SHERIFF CURTIS MANSARACK
THE MOST FREQUENTLY asked question is “When you bust a beer bust, do you keep the beer?” For Pete’s sake. Every weekend I roust one or two of these high school beer parties, most often on the hill or down at Ander’s Landing. Sometimes, though, there’ll be a complaint and I’ll be called to a private residence. A lot of these kids know me by now, and they know that about eleven-thirty old Sheriff Mansarack will slip up in his cruiser and flash the lights long enough for every drunk sophomore to run into the bushes so that I can cite the two or three seniors too drunk to flee.
I was in the middle of such a raid last Saturday night, Halloween, a night when I know for a sure fact that there is going to be trouble, and I got the call from Oleena Weenz, our dispatcher.
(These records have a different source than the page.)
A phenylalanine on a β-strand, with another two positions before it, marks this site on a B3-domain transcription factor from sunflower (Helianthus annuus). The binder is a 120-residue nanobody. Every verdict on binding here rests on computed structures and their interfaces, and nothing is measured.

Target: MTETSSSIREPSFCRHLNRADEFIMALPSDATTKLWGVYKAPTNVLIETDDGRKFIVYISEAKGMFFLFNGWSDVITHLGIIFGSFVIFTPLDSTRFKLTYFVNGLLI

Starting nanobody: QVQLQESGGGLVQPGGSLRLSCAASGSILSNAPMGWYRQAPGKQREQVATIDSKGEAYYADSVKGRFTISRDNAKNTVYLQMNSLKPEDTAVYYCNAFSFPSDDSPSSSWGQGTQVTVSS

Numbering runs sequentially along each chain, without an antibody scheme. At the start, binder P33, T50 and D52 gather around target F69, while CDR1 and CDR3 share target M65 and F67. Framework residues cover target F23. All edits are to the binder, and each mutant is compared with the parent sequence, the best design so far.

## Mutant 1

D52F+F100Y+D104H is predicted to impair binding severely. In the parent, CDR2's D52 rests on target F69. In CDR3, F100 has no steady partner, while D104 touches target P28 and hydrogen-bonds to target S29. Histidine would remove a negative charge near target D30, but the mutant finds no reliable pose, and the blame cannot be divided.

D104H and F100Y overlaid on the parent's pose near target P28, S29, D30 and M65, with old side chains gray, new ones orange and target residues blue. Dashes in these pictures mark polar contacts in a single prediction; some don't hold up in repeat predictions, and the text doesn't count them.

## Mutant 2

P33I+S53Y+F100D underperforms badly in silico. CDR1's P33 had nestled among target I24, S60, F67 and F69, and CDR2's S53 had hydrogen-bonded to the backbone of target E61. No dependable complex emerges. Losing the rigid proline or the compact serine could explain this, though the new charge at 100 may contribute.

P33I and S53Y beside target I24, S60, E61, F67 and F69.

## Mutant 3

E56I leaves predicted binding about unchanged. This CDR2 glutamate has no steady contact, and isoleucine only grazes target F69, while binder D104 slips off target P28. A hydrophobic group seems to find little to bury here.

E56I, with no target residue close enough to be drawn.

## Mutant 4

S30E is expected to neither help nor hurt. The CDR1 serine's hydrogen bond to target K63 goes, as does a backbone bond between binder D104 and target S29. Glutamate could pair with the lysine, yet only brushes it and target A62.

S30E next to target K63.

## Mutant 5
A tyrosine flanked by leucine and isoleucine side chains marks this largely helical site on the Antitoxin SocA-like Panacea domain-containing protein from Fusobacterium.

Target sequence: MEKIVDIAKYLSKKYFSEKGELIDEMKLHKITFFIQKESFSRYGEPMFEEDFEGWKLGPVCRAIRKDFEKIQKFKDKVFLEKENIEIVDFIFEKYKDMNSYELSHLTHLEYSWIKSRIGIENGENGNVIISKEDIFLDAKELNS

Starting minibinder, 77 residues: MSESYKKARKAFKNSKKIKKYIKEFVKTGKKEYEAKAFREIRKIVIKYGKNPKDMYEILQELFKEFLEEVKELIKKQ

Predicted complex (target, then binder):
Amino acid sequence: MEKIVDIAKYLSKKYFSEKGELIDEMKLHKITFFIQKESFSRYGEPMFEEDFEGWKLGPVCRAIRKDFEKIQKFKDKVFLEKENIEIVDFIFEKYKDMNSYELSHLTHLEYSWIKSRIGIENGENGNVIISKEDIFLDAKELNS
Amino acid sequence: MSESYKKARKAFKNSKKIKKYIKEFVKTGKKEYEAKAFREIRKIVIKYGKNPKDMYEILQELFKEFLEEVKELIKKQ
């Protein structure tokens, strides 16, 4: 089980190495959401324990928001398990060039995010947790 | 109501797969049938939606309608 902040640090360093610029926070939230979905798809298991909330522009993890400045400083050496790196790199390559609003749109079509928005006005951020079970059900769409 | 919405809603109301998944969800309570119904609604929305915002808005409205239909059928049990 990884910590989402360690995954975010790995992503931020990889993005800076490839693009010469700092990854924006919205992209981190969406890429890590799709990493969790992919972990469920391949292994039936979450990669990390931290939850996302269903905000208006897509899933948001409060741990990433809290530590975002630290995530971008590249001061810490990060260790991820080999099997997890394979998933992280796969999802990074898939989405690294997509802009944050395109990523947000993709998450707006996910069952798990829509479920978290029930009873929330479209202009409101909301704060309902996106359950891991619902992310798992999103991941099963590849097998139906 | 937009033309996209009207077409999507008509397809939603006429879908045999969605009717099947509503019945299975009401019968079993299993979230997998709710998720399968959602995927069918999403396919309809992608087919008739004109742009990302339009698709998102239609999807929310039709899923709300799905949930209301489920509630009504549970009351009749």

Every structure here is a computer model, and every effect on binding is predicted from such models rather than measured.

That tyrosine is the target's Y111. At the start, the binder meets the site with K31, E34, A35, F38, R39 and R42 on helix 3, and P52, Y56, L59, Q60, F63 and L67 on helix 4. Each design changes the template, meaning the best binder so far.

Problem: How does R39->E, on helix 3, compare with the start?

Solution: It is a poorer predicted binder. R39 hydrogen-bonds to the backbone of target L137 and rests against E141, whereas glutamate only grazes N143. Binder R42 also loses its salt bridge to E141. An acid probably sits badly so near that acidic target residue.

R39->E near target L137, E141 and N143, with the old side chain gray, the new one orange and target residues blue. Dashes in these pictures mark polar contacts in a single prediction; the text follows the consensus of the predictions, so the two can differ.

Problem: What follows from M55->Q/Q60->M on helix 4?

There had been, in her words, a “vicious assault by a pervert,” and she directed me to the address on Eider Street where I found Mr. Rick Royaltuber and the two young people and heard the story. I knew the boy, Jack Cramble, and had seen him play football earlier that night when Griggs beat Bark City, and I was kind of surprised that he wasn’t down with the rest of the team drinking beer at the Landing. I also knew Mr. Royaltuber, as I had taken the call when his wife went off the deep end a year ago. When a guy helps you subdue his wife and pries her fingers off a rusty pair of kitchen scissors while you hold her kicking and screaming on your lap on the front porch in front of all the neighborhood, you remember him. That was a bad deal, embarrassing for me to get caught off guard. I mean, she looked normal. I hadn’t seen the scissors. And it was bad for old Royaltuber too, with her shrieking out about him porking what’s-her-name, the wife of old Dr. Dizzy up at the loony bin, and rattling those scissors at us. Hey, sometimes kitchen tools are the worst. And she was strong.